DESCRIPTION OF THE TASK: An exact copy of the entries is required, with every image omitted.

Items listed in a dataset:

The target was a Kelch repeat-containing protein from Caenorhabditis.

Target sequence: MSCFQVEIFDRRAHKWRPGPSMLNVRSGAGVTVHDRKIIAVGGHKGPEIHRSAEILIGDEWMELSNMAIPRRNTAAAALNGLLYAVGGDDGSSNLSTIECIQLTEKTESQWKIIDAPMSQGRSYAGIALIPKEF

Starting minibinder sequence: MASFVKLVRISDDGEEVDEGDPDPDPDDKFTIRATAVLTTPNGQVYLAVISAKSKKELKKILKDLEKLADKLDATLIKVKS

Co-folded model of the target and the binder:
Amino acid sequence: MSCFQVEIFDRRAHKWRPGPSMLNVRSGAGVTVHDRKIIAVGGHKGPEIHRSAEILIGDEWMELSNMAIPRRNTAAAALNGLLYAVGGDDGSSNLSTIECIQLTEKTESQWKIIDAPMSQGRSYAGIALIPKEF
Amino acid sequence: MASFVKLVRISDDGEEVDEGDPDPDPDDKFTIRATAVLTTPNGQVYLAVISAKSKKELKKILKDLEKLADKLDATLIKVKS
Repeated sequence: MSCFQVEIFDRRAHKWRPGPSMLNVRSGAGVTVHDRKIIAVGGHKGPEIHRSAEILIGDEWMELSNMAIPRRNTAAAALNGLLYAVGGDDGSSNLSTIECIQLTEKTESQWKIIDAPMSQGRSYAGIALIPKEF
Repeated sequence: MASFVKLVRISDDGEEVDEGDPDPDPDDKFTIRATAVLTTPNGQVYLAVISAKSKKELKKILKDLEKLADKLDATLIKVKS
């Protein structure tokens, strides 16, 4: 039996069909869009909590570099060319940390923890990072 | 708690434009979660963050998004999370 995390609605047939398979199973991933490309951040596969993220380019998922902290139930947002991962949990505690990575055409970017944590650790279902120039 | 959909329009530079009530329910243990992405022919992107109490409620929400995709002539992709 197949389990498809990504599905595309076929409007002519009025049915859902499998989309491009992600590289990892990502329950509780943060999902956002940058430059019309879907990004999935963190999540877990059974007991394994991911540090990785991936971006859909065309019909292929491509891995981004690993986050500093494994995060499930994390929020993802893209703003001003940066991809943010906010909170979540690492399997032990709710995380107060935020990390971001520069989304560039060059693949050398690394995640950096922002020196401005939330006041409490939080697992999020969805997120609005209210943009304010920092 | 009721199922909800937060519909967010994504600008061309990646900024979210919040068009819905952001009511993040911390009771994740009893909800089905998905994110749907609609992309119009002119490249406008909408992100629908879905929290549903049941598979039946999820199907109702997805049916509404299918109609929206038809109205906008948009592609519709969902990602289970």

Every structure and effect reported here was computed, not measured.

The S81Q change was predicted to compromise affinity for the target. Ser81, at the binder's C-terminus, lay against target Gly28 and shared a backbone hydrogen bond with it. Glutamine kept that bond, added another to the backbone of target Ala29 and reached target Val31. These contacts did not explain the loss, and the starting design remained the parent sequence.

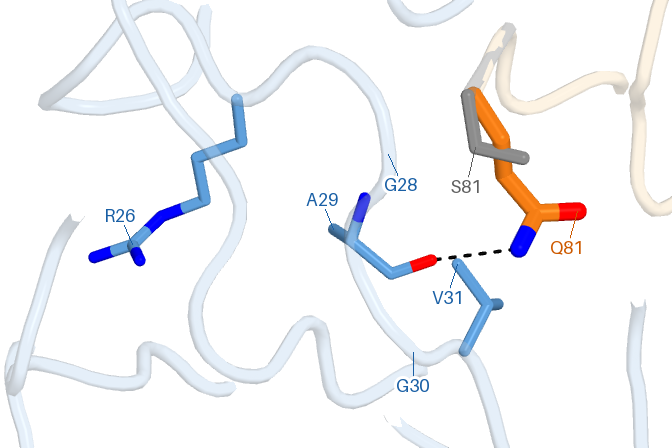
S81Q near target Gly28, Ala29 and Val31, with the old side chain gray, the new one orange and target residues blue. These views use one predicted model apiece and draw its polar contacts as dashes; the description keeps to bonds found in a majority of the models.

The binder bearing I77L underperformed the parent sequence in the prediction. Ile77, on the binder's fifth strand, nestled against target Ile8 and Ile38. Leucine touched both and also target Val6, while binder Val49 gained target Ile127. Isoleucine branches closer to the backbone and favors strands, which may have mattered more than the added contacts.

WRITTEN ANSWER:
The target was a Kelch repeat-containing protein from Caenorhabditis.

Target sequence: MSCFQVEIFDRRAHKWRPGPSMLNVRSGAGVTVHDRKIIAVGGHKGPEIHRSAEILIGDEWMELSNMAIPRRNTAAAALNGLLYAVGGDDGSSNLSTIECIQLTEKTESQWKIIDAPMSQGRSYAGIALIPKEF

Starting minibinder sequence: MASFVKLVRISDDGEEVDEGDPDPDPDDKFTIRATAVLTTPNGQVYLAVISAKSKKELKKILKDLEKLADKLDATLIKVKS

Co-folded model of the target and the binder:
Amino acid sequence: MSCFQVEIFDRRAHKWRPGPSMLNVRSGAGVTVHDRKIIAVGGHKGPEIHRSAEILIGDEWMELSNMAIPRRNTAAAALNGLLYAVGGDDGSSNLSTIECIQLTEKTESQWKIIDAPMSQGRSYAGIALIPKEF
Amino acid sequence: MASFVKLVRISDDGEEVDEGDPDPDPDDKFTIRATAVLTTPNGQVYLAVISAKSKKELKKILKDLEKLADKLDATLIKVKS
Repeated sequence: MSCFQVEIFDRRAHKWRPGPSMLNVRSGAGVTVHDRKIIAVGGHKGPEIHRSAEILIGDEWMELSNMAIPRRNTAAAALNGLLYAVGGDDGSSNLSTIECIQLTEKTESQWKIIDAPMSQGRSYAGIALIPKEF
Repeated sequence: MASFVKLVRISDDGEEVDEGDPDPDPDDKFTIRATAVLTTPNGQVYLAVISAKSKKELKKILKDLEKLADKLDATLIKVKS
């Protein structure tokens, strides 16, 4: 039996069909869009909590570099060319940390923890990072 | 708690434009979660963050998004999370 995390609605047939398979199973991933490309951040596969993220380019998922902290139930947002991962949990505690990575055409970017944590650790279902120039 | 959909329009530079009530329910243990992405022919992107109490409620929400995709002539992709 197949389990498809990504599905595309076929409007002519009025049915859902499998989309491009992600590289990892990502329950509780943060999902956002940058430059019309879907990004999935963190999540877990059974007991394994991911540090990785991936971006859909065309019909292929491509891995981004690993986050500093494994995060499930994390929020993802893209703003001003940066991809943010906010909170979540690492399997032990709710995380107060935020990390971001520069989304560039060059693949050398690394995640950096922002020196401005939330006041409490939080697992999020969805997120609005209210943009304010920092 | 009721199922909800937060519909967010994504600008061309990646900024979210919040068009819905952001009511993040911390009771994740009893909800089905998905994110749907609609992309119009002119490249406008909408992100629908879905929290549903049941598979039946999820199907109702997805049916509404299918109609929206038809109205906008948009592609519709969902990602289970």

Every structure and effect reported here was computed, not measured.

The S81Q change was predicted to compromise affinity for the target. Ser81, at the binder's C-terminus, lay against target Gly28 and shared a backbone hydrogen bond with it. Glutamine kept that bond, added another to the backbone of target Ala29 and reached target Val31. These contacts did not explain the loss, and the starting design remained the parent sequence.

S81Q near target Gly28, Ala29 and Val31, with the old side chain gray, the new one orange and target residues blue. These views use one predicted model apiece and draw its polar contacts as dashes; the description keeps to bonds found in a majority of the models.

The binder bearing I77L underperformed the parent sequence in the prediction. Ile77, on the binder's fifth strand, nestled against target Ile8 and Ile38. Leucine touched both and also target Val6, while binder Val49 gained target Ile127. Isoleucine branches closer to the backbone and favors strands, which may have mattered more than the added contacts.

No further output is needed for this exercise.